> _Extracted data entries_:
--
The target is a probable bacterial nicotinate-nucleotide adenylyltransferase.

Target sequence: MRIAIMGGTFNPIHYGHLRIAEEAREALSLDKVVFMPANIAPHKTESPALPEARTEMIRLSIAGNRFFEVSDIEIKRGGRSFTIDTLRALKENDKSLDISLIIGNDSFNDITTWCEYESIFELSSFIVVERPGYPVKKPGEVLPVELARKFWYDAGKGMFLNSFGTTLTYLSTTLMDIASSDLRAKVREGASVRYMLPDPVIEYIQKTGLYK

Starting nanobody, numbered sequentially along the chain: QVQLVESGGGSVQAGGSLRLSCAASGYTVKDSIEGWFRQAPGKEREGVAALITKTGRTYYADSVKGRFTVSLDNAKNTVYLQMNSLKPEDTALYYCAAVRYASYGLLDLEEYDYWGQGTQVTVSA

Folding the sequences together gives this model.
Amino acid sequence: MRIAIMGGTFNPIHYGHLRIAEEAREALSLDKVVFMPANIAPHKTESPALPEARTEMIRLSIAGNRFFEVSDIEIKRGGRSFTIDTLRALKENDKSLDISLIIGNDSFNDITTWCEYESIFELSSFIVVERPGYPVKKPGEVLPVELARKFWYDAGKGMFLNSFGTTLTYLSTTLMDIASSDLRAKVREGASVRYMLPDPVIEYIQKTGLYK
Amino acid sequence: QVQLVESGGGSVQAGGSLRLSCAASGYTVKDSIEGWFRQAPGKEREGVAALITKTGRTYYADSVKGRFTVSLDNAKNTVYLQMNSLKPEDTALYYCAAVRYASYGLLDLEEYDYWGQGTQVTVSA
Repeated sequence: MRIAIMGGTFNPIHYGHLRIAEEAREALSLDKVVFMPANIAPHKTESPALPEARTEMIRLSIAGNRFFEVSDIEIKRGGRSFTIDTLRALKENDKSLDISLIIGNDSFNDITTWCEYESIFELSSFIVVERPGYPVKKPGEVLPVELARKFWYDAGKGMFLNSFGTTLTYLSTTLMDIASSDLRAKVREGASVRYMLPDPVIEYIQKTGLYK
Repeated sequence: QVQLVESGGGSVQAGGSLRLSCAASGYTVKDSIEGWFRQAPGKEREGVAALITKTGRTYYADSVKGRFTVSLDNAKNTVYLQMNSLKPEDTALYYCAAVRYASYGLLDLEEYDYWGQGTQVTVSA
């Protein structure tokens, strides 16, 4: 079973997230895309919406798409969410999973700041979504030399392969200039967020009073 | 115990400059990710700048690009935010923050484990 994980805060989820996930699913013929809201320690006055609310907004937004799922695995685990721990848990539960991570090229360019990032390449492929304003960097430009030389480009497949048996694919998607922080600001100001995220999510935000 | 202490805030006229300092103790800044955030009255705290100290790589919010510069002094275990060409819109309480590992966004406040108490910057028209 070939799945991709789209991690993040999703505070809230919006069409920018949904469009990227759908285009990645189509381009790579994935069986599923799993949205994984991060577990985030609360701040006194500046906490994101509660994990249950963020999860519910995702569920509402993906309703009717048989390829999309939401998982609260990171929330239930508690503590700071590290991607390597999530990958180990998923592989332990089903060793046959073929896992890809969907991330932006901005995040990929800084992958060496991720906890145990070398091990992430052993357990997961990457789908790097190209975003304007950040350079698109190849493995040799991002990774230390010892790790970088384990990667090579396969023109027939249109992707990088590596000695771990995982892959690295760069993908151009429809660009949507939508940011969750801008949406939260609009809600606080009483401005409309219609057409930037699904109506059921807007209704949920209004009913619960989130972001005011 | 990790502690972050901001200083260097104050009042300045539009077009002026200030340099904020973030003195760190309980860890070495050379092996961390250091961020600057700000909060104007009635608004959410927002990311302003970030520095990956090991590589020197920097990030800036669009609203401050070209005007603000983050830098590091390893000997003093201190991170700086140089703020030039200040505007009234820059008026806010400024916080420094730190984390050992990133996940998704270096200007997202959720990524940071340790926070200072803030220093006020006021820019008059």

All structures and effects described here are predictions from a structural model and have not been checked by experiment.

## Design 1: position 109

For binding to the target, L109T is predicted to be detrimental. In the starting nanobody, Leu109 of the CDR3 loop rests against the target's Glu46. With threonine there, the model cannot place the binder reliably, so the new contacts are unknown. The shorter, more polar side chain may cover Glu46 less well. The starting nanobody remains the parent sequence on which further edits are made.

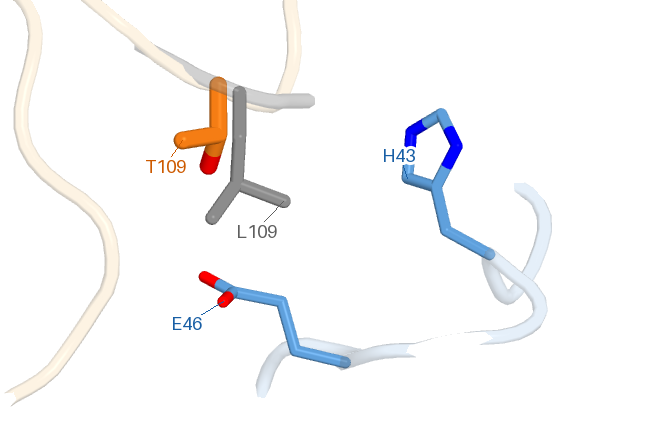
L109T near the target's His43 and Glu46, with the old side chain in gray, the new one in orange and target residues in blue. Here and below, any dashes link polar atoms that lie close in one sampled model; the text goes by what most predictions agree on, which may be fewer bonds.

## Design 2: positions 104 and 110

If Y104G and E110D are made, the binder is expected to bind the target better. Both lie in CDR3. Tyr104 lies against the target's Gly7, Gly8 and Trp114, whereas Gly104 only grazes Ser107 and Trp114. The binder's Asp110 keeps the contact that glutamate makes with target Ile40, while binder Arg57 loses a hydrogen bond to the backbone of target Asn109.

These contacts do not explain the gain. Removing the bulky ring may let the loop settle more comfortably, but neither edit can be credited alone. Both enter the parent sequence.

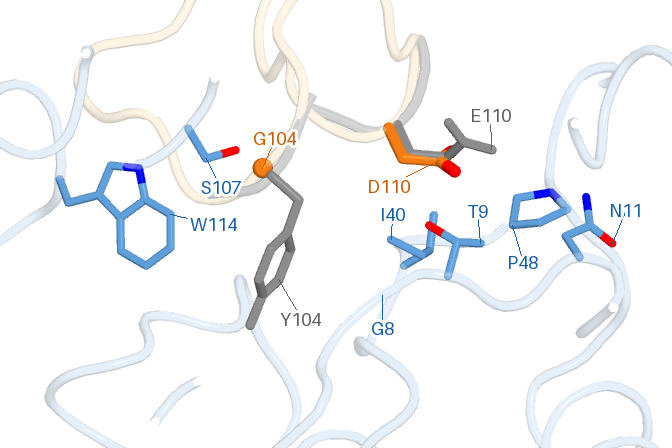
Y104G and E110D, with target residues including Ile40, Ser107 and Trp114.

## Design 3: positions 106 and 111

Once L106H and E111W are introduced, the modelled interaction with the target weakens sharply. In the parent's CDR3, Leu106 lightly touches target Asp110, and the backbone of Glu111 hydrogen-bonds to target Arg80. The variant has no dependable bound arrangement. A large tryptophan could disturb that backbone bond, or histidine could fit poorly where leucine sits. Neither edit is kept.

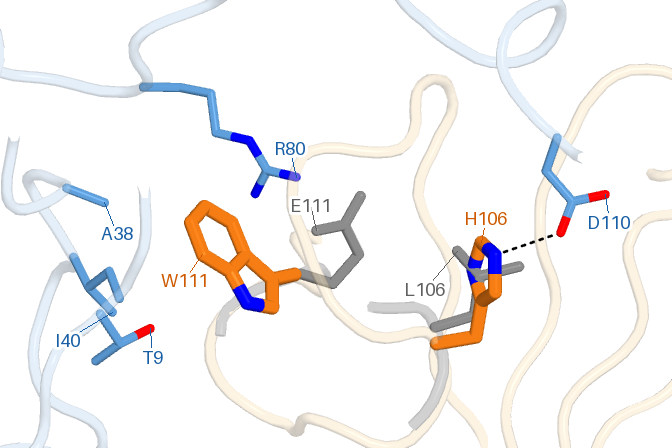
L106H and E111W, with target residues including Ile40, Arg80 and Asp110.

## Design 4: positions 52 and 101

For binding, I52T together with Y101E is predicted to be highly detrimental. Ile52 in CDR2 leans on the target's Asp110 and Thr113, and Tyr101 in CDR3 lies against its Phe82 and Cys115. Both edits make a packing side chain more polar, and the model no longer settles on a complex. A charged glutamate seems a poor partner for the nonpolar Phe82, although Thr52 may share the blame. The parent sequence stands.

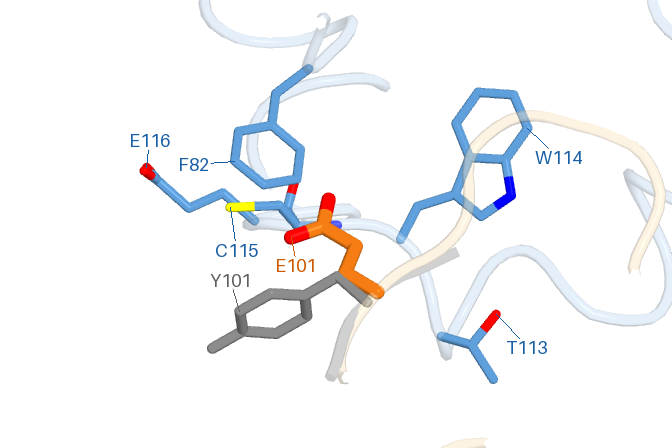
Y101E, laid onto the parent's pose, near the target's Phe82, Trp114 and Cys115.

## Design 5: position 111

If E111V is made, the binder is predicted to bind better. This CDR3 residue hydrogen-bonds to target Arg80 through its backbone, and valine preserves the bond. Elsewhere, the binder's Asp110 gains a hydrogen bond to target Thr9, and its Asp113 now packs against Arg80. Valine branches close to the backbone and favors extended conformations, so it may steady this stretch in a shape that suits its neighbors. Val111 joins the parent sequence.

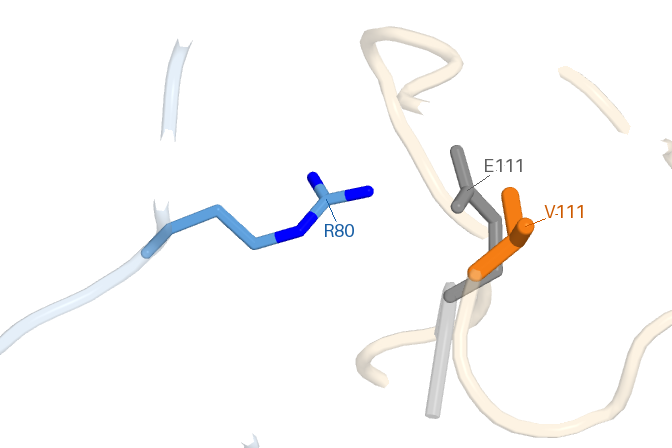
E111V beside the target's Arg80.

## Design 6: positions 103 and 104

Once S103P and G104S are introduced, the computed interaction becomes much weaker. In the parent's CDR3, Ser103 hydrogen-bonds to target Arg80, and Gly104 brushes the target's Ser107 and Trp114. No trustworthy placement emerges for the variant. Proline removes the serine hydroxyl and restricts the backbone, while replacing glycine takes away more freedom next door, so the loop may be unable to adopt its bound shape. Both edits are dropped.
--
> _Your goal_:
Starting at the line above that has "For binding, I52T" and ending at the line that has "## Design 5: position 111", copy each line exactly, leaving the pictures out and adding nothing.

> _Answer section_:
For binding, I52T together with Y101E is predicted to be highly detrimental. Ile52 in CDR2 leans on the target's Asp110 and Thr113, and Tyr101 in CDR3 lies against its Phe82 and Cys115. Both edits make a packing side chain more polar, and the model no longer settles on a complex. A charged glutamate seems a poor partner for the nonpolar Phe82, although Thr52 may share the blame. The parent sequence stands.

Y101E, laid onto the parent's pose, near the target's Phe82, Trp114 and Cys115.

## Design 5: position 111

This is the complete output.